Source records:
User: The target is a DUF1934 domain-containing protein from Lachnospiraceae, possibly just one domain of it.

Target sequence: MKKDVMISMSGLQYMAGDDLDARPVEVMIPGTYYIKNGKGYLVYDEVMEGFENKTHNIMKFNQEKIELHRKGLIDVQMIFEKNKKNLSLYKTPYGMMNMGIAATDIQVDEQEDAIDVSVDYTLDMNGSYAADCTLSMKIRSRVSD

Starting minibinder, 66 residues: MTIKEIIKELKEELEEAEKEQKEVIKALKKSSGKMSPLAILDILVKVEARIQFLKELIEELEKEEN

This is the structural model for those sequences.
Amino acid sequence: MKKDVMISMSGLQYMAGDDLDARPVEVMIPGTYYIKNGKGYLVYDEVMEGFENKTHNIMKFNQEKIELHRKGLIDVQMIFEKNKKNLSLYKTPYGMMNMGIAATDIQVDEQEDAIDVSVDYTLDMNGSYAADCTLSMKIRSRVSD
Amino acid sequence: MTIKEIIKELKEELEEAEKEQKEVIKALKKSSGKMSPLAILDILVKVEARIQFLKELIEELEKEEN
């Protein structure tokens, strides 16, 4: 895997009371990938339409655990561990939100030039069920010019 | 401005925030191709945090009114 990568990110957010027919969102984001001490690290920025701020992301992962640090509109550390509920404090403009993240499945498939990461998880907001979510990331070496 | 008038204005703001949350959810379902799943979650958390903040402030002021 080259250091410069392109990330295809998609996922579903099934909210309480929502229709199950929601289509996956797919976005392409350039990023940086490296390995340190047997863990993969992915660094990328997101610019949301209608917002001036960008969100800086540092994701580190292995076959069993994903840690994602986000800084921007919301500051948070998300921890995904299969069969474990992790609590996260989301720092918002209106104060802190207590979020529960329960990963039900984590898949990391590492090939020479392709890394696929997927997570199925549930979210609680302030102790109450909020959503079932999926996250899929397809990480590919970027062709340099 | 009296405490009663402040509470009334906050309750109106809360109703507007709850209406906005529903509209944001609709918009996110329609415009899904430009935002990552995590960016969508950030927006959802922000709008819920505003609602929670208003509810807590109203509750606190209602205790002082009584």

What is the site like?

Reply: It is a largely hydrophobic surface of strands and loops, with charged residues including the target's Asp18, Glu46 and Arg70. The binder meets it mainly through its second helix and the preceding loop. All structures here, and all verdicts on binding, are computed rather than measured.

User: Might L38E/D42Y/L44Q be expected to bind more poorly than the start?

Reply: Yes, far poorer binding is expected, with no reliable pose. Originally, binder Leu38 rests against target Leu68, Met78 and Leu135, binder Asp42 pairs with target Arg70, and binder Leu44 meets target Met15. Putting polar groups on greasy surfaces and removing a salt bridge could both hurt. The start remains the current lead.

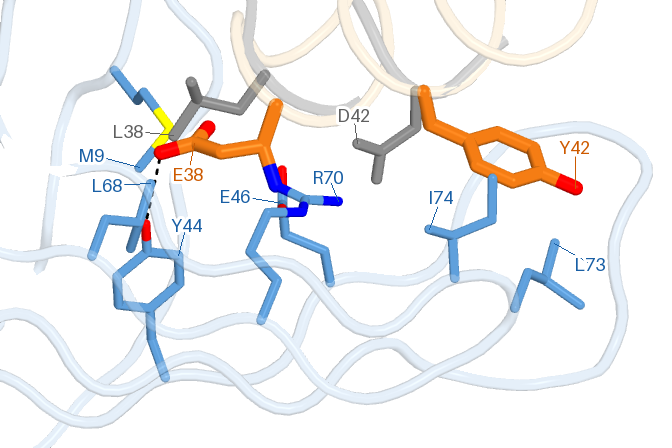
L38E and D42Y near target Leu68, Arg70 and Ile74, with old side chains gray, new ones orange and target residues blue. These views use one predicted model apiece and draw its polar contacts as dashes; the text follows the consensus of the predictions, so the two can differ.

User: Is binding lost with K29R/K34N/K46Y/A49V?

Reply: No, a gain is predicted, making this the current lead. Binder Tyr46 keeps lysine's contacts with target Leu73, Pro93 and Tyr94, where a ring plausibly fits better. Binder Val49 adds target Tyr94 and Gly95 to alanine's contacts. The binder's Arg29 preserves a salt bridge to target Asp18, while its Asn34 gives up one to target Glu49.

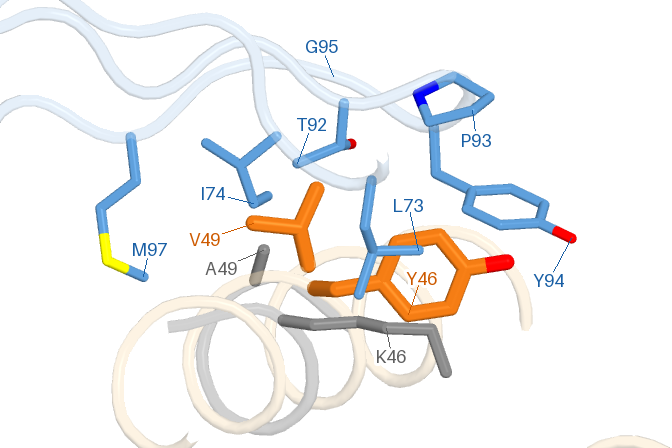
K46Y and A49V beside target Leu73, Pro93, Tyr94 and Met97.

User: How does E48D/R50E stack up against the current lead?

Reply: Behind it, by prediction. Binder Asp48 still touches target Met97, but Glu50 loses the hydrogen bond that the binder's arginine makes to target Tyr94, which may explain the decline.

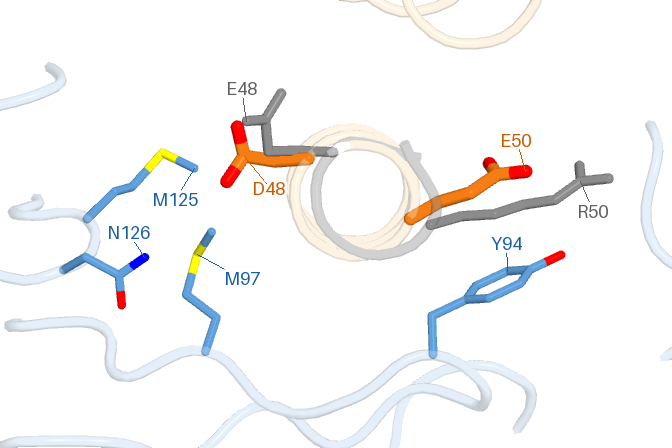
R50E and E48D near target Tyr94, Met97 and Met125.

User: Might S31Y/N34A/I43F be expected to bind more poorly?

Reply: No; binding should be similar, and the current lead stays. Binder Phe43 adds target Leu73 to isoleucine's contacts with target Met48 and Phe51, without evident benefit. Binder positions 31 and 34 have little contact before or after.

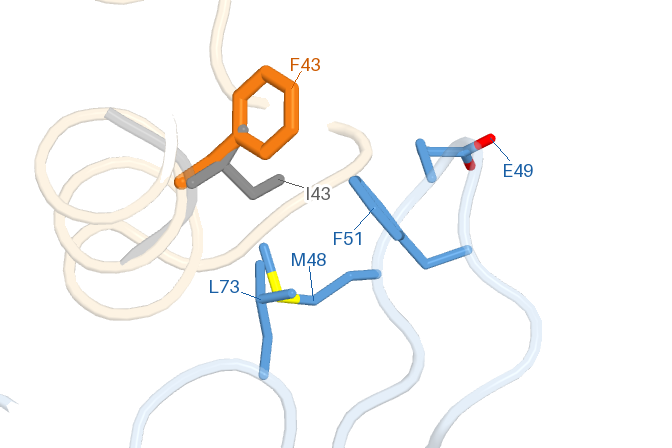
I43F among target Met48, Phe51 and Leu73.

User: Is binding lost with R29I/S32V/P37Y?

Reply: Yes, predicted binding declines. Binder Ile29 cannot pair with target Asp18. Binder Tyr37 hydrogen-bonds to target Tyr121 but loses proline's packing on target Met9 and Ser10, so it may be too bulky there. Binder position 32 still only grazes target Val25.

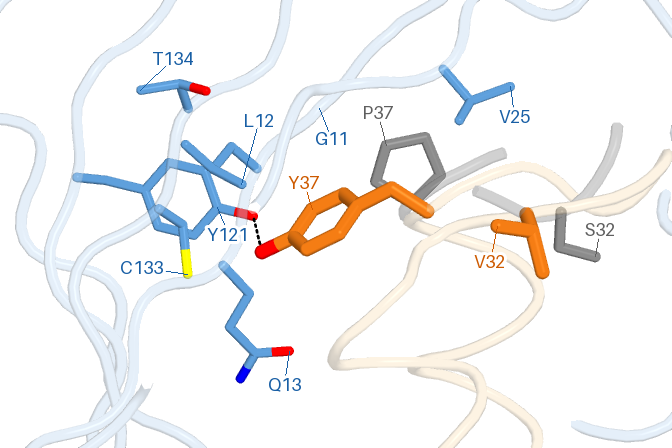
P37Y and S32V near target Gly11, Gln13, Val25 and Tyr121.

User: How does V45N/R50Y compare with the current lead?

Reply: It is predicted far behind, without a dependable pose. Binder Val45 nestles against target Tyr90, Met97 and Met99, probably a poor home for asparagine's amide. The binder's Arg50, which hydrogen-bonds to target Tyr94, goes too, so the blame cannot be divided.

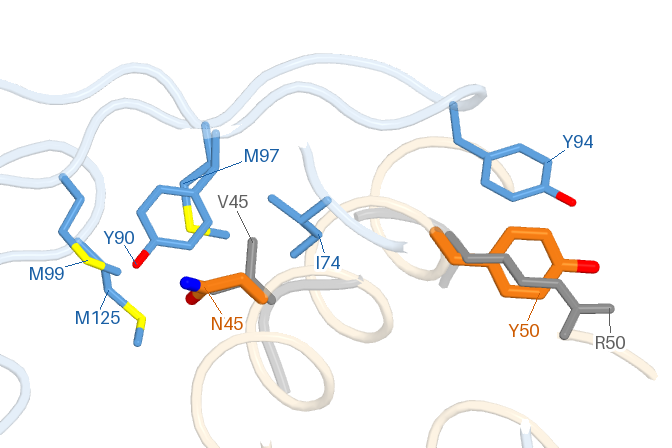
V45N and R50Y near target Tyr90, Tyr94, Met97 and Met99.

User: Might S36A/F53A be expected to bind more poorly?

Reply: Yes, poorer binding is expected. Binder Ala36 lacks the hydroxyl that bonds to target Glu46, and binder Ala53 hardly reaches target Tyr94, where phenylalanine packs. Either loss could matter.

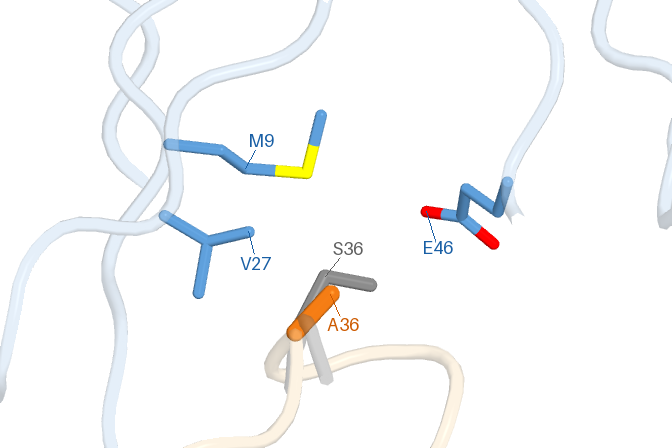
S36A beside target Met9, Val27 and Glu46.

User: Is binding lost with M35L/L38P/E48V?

HOW TO COMPLETE THIS TASK: In the lines above, spot each one that contains the word "pose" and copy it.

EXERCISE OUTPUT:
Reply: Yes, far poorer binding is expected, with no reliable pose. Originally, binder Leu38 rests against target Leu68, Met78 and Leu135, binder Asp42 pairs with target Arg70, and binder Leu44 meets target Met15. Putting polar groups on greasy surfaces and removing a salt bridge could both hurt. The start remains the current lead.
Reply: It is predicted far behind, without a dependable pose. Binder Val45 nestles against target Tyr90, Met97 and Met99, probably a poor home for asparagine's amide. The binder's Arg50, which hydrogen-bonds to target Tyr94, goes too, so the blame cannot be divided.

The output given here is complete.